The statement below "Reformed doctrine of election" is Calvinistic

John Knox who ppl say converted Scotland was Presbyterian (Calvinistic)

Who pray tell wrote what Torrance calls the "Scots Confession?"

Also "unprofitable servants" don't make it ... only the good and "faithful" ones

Clean your eyeglasses Lance and try again

This is powerfully driven home by the Scots Confession in several articles, such as the twelfth and the fifteenth. All that we do is unworthy, so that we must fall down before you and unfeignedly confess that we are unprofitable servants—and it is precisely Justification by the free Grace of Christ alone that shows us that all that we are and have done even as believers is called in question.

 

On Sat, 18 Mar 2006 08:07:30 -0500 "Lance Muir" <[EMAIL PROTECTED]> writes:

You are quite correct as to your TFT observations, JD. Judy brings to her reading of TFT a bias that will not permit an equitable treatment of that which is there in the text of his article.

 

That is the exact antithesis of the Reformed doctrine of election, which rests salvation upon the prior and objective decision of God in Christ

 

As far as I know, Torrance believed that salvation was offered to all  --  not a Calvinist opinion, my dear.   And you are much more the Calvinist that he.

 

His comments below gives us a consistent explanation of the biblical notion that man is justified apart from obedience to the law.  It beats a redactive explanation of same  !! that's for sure. 

 

jd

 

-------------- Original message --------------
From: Judy Taylor <[EMAIL PROTECTED]>

He also says this:

But the Scots Confession laid the axe to the root of any such movement when it insisted that we have to spoil ourselves even of our own regeneration and sanctification as well as justification. What is "axed" so radically was the notion of "co-redemption" which in our day has again become so rampant, not only in the Roman Church, but in Liberal and Evangelical Protestantism, e.g., the emphasis upon existential decision as the means whereby we "make real" for ourselves the kerygma [proclamation] of the New Testament, which means that in the last resort our salvation depends upon our own personal or existential decision. That is the exact antithesis of the Reformed doctrine of election, which rests salvation upon the prior and objective decision of God in Christ. It is Justification by Grace alone that guards the Gospel from corruption by "Evangel icals," "Liberals," and Romans alike.
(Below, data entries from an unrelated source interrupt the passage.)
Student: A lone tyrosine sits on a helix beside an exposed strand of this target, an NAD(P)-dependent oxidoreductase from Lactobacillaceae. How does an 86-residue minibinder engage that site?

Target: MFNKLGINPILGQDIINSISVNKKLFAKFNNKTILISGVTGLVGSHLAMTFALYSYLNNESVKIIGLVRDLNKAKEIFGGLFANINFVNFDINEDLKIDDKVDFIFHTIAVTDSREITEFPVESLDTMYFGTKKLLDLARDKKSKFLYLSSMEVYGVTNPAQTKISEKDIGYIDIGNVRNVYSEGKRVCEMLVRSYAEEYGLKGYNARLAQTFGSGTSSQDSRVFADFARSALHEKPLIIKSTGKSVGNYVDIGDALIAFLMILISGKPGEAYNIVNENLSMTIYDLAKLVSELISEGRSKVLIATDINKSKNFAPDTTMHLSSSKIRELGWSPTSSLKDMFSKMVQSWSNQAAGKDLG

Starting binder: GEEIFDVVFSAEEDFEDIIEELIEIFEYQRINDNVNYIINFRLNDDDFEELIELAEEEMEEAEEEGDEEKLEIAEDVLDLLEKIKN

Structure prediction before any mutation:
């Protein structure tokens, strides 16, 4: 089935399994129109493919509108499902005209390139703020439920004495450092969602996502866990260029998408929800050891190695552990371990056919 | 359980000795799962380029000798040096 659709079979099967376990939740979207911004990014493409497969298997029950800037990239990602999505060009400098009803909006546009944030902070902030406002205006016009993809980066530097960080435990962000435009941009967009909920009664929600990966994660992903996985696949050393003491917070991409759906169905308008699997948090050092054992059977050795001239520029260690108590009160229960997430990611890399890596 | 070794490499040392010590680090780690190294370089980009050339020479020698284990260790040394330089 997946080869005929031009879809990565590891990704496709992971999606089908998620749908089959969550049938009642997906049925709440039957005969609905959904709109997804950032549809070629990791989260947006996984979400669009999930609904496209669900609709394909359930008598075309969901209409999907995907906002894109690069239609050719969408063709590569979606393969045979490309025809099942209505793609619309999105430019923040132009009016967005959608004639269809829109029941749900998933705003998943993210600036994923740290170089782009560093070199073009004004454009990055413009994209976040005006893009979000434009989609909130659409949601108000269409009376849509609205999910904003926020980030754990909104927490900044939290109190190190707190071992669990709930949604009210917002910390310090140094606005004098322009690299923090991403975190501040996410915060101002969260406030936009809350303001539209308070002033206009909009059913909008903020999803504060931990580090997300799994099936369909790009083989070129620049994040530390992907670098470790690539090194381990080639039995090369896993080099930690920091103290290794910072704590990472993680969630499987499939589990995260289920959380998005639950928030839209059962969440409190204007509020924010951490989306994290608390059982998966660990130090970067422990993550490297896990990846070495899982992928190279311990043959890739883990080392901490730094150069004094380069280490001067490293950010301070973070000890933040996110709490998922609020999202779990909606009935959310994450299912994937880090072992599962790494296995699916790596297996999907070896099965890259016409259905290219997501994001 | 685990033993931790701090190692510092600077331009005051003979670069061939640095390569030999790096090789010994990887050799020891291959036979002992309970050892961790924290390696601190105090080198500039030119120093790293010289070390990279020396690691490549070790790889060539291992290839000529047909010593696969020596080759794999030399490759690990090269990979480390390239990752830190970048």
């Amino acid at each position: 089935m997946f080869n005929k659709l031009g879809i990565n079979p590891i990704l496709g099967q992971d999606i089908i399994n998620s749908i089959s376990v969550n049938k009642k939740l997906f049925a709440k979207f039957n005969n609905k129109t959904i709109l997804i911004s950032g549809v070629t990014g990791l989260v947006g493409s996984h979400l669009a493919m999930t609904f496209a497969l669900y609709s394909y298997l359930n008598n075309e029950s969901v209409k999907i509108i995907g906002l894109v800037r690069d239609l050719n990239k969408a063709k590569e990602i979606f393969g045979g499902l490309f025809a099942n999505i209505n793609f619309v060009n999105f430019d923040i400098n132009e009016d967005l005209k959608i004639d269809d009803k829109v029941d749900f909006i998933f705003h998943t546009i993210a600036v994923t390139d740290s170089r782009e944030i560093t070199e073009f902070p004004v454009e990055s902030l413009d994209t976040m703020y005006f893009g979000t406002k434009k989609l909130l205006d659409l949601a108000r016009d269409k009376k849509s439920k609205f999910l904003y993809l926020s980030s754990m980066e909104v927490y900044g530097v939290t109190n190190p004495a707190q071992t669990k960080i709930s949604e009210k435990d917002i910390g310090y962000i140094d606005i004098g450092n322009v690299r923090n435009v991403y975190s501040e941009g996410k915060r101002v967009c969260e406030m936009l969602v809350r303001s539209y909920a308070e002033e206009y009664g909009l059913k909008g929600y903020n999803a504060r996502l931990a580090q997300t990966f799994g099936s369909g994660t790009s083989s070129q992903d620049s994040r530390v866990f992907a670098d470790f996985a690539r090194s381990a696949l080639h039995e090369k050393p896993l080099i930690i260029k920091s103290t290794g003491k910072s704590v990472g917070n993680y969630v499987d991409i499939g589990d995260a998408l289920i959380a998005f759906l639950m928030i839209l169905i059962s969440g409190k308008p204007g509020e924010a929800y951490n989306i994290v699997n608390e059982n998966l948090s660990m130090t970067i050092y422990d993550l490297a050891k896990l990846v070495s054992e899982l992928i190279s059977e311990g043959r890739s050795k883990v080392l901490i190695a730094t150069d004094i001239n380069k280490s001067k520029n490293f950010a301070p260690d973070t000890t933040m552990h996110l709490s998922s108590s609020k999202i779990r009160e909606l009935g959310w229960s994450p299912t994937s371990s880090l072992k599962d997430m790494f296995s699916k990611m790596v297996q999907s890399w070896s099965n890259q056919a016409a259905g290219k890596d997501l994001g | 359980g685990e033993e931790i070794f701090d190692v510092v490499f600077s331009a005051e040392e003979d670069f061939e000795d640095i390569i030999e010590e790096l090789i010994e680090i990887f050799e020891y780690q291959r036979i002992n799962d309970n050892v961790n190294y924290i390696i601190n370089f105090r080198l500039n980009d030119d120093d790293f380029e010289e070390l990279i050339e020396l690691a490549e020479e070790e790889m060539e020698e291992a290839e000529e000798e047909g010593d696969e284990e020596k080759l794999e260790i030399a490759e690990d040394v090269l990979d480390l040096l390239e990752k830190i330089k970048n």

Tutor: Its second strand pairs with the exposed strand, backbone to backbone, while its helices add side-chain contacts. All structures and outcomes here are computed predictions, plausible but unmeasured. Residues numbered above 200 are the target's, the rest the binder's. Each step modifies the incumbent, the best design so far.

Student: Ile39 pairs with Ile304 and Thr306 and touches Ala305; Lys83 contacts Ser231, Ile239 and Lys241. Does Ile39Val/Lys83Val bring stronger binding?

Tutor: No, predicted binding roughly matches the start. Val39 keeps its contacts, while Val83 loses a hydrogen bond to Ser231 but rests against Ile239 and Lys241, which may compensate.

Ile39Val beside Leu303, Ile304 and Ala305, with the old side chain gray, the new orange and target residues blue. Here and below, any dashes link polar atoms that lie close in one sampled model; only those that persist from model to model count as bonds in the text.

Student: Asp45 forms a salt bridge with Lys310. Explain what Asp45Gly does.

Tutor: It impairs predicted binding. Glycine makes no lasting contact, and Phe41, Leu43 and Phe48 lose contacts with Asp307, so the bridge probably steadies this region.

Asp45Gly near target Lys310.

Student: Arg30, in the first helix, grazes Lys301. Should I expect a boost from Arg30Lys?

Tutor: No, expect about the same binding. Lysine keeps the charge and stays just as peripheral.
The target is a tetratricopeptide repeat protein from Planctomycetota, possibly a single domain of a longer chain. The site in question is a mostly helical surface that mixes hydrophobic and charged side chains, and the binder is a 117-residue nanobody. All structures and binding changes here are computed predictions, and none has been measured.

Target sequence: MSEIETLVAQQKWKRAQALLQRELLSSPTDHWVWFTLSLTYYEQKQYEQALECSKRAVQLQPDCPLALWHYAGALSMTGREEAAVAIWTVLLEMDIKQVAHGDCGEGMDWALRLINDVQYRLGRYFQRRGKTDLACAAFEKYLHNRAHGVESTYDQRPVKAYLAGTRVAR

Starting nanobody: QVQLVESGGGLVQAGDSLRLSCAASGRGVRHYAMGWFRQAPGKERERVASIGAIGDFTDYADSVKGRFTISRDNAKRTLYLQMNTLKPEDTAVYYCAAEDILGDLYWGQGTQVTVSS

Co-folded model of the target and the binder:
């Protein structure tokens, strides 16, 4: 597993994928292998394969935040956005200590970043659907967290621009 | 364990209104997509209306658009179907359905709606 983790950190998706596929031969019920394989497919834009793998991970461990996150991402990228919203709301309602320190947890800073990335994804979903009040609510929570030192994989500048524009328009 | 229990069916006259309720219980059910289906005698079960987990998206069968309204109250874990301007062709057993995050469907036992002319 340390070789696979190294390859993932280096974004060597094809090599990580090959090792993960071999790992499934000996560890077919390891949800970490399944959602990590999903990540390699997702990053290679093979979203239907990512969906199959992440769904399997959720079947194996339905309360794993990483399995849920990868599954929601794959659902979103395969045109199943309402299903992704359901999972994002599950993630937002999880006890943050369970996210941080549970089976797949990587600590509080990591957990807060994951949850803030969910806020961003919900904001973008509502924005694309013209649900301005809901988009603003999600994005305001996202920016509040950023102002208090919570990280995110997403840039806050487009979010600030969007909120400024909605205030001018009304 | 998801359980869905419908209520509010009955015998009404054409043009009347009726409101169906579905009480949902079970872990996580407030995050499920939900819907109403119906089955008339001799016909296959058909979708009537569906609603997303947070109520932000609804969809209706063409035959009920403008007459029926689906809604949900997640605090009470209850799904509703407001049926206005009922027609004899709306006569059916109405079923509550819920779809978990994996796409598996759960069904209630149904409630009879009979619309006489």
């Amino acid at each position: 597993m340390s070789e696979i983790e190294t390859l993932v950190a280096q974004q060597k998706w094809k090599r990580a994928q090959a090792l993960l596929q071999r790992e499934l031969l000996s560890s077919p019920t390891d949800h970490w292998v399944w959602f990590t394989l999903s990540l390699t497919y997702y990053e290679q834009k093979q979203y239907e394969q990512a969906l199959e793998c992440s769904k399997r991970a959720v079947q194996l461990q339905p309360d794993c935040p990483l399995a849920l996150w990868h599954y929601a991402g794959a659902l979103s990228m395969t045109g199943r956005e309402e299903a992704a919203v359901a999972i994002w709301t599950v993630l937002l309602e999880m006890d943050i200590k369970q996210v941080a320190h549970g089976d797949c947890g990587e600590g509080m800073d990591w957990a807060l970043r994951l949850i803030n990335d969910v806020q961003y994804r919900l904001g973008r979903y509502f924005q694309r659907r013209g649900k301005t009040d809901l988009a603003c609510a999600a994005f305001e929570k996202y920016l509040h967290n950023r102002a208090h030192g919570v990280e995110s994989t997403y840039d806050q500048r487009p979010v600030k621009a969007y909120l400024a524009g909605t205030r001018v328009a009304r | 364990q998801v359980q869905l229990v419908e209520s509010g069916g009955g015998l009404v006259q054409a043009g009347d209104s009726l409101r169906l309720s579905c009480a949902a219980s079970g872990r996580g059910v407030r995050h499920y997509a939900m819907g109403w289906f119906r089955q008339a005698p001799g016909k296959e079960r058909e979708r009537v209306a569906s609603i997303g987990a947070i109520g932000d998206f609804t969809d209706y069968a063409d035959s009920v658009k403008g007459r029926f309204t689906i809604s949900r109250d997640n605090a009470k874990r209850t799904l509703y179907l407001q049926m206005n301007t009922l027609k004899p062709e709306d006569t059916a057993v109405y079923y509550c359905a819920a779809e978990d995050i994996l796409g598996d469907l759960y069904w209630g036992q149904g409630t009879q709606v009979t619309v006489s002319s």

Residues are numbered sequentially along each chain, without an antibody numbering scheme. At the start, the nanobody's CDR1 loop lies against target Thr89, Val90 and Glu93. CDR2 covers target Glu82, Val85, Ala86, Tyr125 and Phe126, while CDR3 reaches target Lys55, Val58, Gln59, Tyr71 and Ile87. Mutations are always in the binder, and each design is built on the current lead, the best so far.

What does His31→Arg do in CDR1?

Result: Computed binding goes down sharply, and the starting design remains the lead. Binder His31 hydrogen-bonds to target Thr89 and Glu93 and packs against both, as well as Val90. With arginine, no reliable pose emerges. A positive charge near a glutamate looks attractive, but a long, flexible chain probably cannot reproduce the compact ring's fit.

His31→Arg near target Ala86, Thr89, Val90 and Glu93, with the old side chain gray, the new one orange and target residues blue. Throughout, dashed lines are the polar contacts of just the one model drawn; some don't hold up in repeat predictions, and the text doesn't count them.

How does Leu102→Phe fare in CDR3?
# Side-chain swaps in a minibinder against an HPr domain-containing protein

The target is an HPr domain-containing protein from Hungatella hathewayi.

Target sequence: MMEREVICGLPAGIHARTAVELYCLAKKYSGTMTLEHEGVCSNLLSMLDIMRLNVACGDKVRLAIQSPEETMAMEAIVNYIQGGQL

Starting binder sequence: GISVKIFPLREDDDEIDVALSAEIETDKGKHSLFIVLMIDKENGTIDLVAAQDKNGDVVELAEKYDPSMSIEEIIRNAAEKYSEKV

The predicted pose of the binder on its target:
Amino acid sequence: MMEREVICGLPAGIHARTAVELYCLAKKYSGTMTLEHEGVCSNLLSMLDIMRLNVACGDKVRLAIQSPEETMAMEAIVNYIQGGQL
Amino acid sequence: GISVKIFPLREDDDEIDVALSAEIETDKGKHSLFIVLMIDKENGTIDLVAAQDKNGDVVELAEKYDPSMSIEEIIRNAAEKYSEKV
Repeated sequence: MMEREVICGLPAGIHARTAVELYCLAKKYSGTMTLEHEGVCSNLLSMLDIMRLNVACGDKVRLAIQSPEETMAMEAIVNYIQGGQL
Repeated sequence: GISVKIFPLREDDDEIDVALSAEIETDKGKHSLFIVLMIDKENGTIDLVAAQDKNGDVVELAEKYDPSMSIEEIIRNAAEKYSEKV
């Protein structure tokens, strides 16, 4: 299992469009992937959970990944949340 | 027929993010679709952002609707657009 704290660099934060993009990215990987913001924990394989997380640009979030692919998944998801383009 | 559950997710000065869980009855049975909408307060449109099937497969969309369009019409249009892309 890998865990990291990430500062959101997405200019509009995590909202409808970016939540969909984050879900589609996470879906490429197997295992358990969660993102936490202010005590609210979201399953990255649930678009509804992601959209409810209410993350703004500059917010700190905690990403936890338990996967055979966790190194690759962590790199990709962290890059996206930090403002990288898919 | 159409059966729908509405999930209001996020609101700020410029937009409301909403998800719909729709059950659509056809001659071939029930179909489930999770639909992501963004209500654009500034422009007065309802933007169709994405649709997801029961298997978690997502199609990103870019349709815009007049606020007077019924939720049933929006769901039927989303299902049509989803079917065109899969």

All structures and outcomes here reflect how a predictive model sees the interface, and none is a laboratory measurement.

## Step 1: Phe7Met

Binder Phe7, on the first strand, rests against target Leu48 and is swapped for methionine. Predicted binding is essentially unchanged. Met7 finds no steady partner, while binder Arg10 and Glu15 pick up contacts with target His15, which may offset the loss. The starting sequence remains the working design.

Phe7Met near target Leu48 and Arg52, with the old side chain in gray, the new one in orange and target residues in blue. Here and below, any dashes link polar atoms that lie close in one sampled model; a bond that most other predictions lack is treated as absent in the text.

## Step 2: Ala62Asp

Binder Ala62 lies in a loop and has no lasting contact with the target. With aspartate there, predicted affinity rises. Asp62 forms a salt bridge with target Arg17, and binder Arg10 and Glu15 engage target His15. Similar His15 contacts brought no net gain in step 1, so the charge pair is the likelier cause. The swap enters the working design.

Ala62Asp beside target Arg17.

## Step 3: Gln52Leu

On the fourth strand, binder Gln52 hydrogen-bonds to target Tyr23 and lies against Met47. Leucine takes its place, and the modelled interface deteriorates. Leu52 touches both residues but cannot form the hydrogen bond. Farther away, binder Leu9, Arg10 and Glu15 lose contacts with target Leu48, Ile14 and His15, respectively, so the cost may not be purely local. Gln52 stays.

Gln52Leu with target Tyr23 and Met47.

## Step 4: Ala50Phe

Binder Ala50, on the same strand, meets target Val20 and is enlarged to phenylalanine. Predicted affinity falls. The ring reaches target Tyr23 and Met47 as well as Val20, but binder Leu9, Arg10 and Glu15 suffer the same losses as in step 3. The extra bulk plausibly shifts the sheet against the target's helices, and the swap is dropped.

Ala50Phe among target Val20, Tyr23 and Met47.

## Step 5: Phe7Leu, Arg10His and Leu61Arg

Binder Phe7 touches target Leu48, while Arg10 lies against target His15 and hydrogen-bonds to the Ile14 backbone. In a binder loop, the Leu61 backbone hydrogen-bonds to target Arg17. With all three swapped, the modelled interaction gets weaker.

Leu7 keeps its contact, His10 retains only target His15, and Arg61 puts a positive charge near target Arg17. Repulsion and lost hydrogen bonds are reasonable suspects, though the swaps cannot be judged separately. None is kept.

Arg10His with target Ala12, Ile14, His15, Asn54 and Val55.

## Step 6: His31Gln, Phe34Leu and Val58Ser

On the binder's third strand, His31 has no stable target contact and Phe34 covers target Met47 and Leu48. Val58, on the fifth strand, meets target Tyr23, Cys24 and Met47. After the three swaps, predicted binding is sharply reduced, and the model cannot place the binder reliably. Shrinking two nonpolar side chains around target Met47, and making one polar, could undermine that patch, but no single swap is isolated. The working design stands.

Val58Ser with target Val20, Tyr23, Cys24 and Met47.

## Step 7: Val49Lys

So Torrance is also a Calvinist at heart who is resting in Calvin's "doctrine of election" in spite of all the big theological words and high talk...

On Sat, 18 Mar 2006 04:43:32 +0000 [EMAIL PROTECTED] writes:

In the recent article posted by Lance from Torrance, the theologican says this:

"Nowhere is this more apparent than in the case of the popular minister where everything centers on him, and the whole life of the congregation is built round him.  What is that but Protestant sacerdotalism, sacerdotalism which involves the displacement of the Humanity of Christ by the humanity of the minister, and the obscuring of the Person of Christ by the personality of the minister?"

amen.   We have here a well worded warning to the mega church industry that  the Christ,  His very person, just might be lost to a pattern of worship that denies opportunities for authenticity  and spontaneous participation by the attendee.  It can be argued that such 'worship services"  fly in the face of such passages as Eph 5:18,19.   There is a bonding and a closeness that takes place in a small group that is not possible in the mega assemblies.